(Records from a data source)
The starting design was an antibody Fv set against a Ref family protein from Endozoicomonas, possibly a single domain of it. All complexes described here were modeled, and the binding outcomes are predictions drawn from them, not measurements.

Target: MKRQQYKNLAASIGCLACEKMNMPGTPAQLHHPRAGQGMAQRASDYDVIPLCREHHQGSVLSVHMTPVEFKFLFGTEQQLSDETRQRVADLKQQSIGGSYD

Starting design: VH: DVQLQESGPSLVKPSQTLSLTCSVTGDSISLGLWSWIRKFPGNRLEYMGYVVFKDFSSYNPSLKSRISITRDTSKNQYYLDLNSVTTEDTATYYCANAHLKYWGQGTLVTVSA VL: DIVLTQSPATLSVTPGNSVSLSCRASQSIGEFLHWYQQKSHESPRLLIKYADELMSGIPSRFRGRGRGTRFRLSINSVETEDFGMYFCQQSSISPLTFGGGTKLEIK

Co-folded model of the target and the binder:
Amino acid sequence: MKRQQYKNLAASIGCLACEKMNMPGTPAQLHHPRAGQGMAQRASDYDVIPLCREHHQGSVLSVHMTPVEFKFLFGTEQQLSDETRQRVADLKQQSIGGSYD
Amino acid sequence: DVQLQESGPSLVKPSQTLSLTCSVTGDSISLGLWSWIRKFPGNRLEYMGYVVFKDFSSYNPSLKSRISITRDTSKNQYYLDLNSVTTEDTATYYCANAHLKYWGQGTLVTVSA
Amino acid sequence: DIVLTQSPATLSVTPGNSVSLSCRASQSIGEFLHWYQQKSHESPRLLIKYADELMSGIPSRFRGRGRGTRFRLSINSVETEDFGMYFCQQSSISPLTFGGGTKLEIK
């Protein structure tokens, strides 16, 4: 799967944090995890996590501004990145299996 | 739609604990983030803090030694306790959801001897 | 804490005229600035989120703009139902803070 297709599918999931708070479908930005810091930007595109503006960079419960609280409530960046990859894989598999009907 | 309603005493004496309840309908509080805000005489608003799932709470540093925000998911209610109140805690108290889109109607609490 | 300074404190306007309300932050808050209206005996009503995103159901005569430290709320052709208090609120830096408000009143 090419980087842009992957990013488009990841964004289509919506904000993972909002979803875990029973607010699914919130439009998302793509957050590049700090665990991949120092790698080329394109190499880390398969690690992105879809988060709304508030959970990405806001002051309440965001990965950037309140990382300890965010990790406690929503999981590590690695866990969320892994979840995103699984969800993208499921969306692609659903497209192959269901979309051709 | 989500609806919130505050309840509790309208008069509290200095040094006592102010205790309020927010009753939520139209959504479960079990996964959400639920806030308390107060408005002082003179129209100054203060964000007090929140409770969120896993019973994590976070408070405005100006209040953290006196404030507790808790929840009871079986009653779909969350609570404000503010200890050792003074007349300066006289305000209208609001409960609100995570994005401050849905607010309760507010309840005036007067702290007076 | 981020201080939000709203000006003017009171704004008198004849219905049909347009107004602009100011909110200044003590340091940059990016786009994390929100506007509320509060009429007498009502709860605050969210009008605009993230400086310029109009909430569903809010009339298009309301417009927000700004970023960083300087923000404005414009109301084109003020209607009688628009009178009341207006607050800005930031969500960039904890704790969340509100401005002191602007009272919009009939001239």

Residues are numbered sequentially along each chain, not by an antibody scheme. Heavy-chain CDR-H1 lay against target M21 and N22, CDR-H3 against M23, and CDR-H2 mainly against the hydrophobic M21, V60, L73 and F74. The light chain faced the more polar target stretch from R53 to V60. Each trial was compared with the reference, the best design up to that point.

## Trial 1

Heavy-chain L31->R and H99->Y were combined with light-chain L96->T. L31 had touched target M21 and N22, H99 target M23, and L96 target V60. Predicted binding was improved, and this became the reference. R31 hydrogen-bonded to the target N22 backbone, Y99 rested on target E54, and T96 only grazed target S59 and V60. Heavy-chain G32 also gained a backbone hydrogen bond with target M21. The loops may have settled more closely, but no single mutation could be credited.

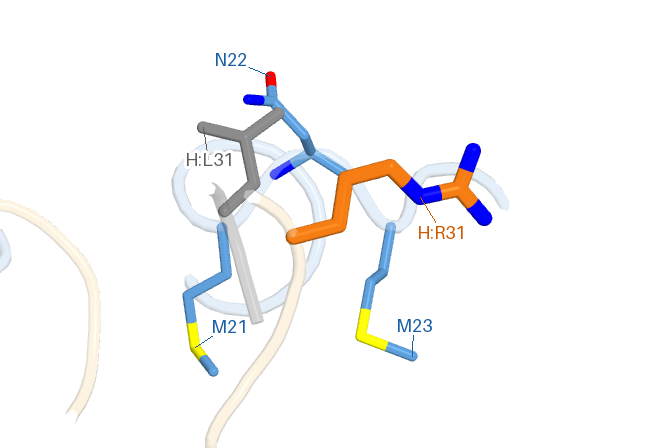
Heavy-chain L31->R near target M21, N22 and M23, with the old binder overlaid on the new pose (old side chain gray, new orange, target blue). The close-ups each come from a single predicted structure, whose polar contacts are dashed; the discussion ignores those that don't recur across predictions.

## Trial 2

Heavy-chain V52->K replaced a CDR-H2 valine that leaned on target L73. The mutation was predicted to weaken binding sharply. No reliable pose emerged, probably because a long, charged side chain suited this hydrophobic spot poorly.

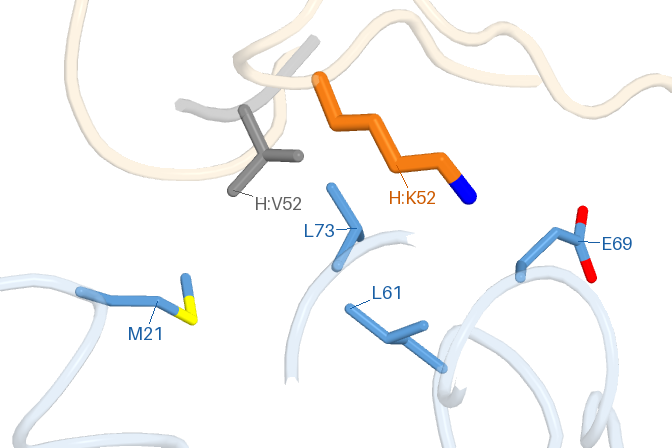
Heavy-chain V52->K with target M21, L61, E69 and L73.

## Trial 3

> _Exercise description_
Excluding the images, return each record above precisely as written.

> _Written answer_
The starting design was an antibody Fv set against a Ref family protein from Endozoicomonas, possibly a single domain of it. All complexes described here were modeled, and the binding outcomes are predictions drawn from them, not measurements.

Target: MKRQQYKNLAASIGCLACEKMNMPGTPAQLHHPRAGQGMAQRASDYDVIPLCREHHQGSVLSVHMTPVEFKFLFGTEQQLSDETRQRVADLKQQSIGGSYD

Starting design: VH: DVQLQESGPSLVKPSQTLSLTCSVTGDSISLGLWSWIRKFPGNRLEYMGYVVFKDFSSYNPSLKSRISITRDTSKNQYYLDLNSVTTEDTATYYCANAHLKYWGQGTLVTVSA VL: DIVLTQSPATLSVTPGNSVSLSCRASQSIGEFLHWYQQKSHESPRLLIKYADELMSGIPSRFRGRGRGTRFRLSINSVETEDFGMYFCQQSSISPLTFGGGTKLEIK

Co-folded model of the target and the binder:
Amino acid sequence: MKRQQYKNLAASIGCLACEKMNMPGTPAQLHHPRAGQGMAQRASDYDVIPLCREHHQGSVLSVHMTPVEFKFLFGTEQQLSDETRQRVADLKQQSIGGSYD
Amino acid sequence: DVQLQESGPSLVKPSQTLSLTCSVTGDSISLGLWSWIRKFPGNRLEYMGYVVFKDFSSYNPSLKSRISITRDTSKNQYYLDLNSVTTEDTATYYCANAHLKYWGQGTLVTVSA
Amino acid sequence: DIVLTQSPATLSVTPGNSVSLSCRASQSIGEFLHWYQQKSHESPRLLIKYADELMSGIPSRFRGRGRGTRFRLSINSVETEDFGMYFCQQSSISPLTFGGGTKLEIK
């Protein structure tokens, strides 16, 4: 799967944090995890996590501004990145299996 | 739609604990983030803090030694306790959801001897 | 804490005229600035989120703009139902803070 297709599918999931708070479908930005810091930007595109503006960079419960609280409530960046990859894989598999009907 | 309603005493004496309840309908509080805000005489608003799932709470540093925000998911209610109140805690108290889109109607609490 | 300074404190306007309300932050808050209206005996009503995103159901005569430290709320052709208090609120830096408000009143 090419980087842009992957990013488009990841964004289509919506904000993972909002979803875990029973607010699914919130439009998302793509957050590049700090665990991949120092790698080329394109190499880390398969690690992105879809988060709304508030959970990405806001002051309440965001990965950037309140990382300890965010990790406690929503999981590590690695866990969320892994979840995103699984969800993208499921969306692609659903497209192959269901979309051709 | 989500609806919130505050309840509790309208008069509290200095040094006592102010205790309020927010009753939520139209959504479960079990996964959400639920806030308390107060408005002082003179129209100054203060964000007090929140409770969120896993019973994590976070408070405005100006209040953290006196404030507790808790929840009871079986009653779909969350609570404000503010200890050792003074007349300066006289305000209208609001409960609100995570994005401050849905607010309760507010309840005036007067702290007076 | 981020201080939000709203000006003017009171704004008198004849219905049909347009107004602009100011909110200044003590340091940059990016786009994390929100506007509320509060009429007498009502709860605050969210009008605009993230400086310029109009909430569903809010009339298009309301417009927000700004970023960083300087923000404005414009109301084109003020209607009688628009009178009341207006607050800005930031969500960039904890704790969340509100401005002191602007009272919009009939001239």

Residues are numbered sequentially along each chain, not by an antibody scheme. Heavy-chain CDR-H1 lay against target M21 and N22, CDR-H3 against M23, and CDR-H2 mainly against the hydrophobic M21, V60, L73 and F74. The light chain faced the more polar target stretch from R53 to V60. Each trial was compared with the reference, the best design up to that point.

## Trial 1

Heavy-chain L31->R and H99->Y were combined with light-chain L96->T. L31 had touched target M21 and N22, H99 target M23, and L96 target V60. Predicted binding was improved, and this became the reference. R31 hydrogen-bonded to the target N22 backbone, Y99 rested on target E54, and T96 only grazed target S59 and V60. Heavy-chain G32 also gained a backbone hydrogen bond with target M21. The loops may have settled more closely, but no single mutation could be credited.

Heavy-chain L31->R near target M21, N22 and M23, with the old binder overlaid on the new pose (old side chain gray, new orange, target blue). The close-ups each come from a single predicted structure, whose polar contacts are dashed; the discussion ignores those that don't recur across predictions.

## Trial 2

Heavy-chain V52->K replaced a CDR-H2 valine that leaned on target L73. The mutation was predicted to weaken binding sharply. No reliable pose emerged, probably because a long, charged side chain suited this hydrophobic spot poorly.

Heavy-chain V52->K with target M21, L61, E69 and L73.

## Trial 3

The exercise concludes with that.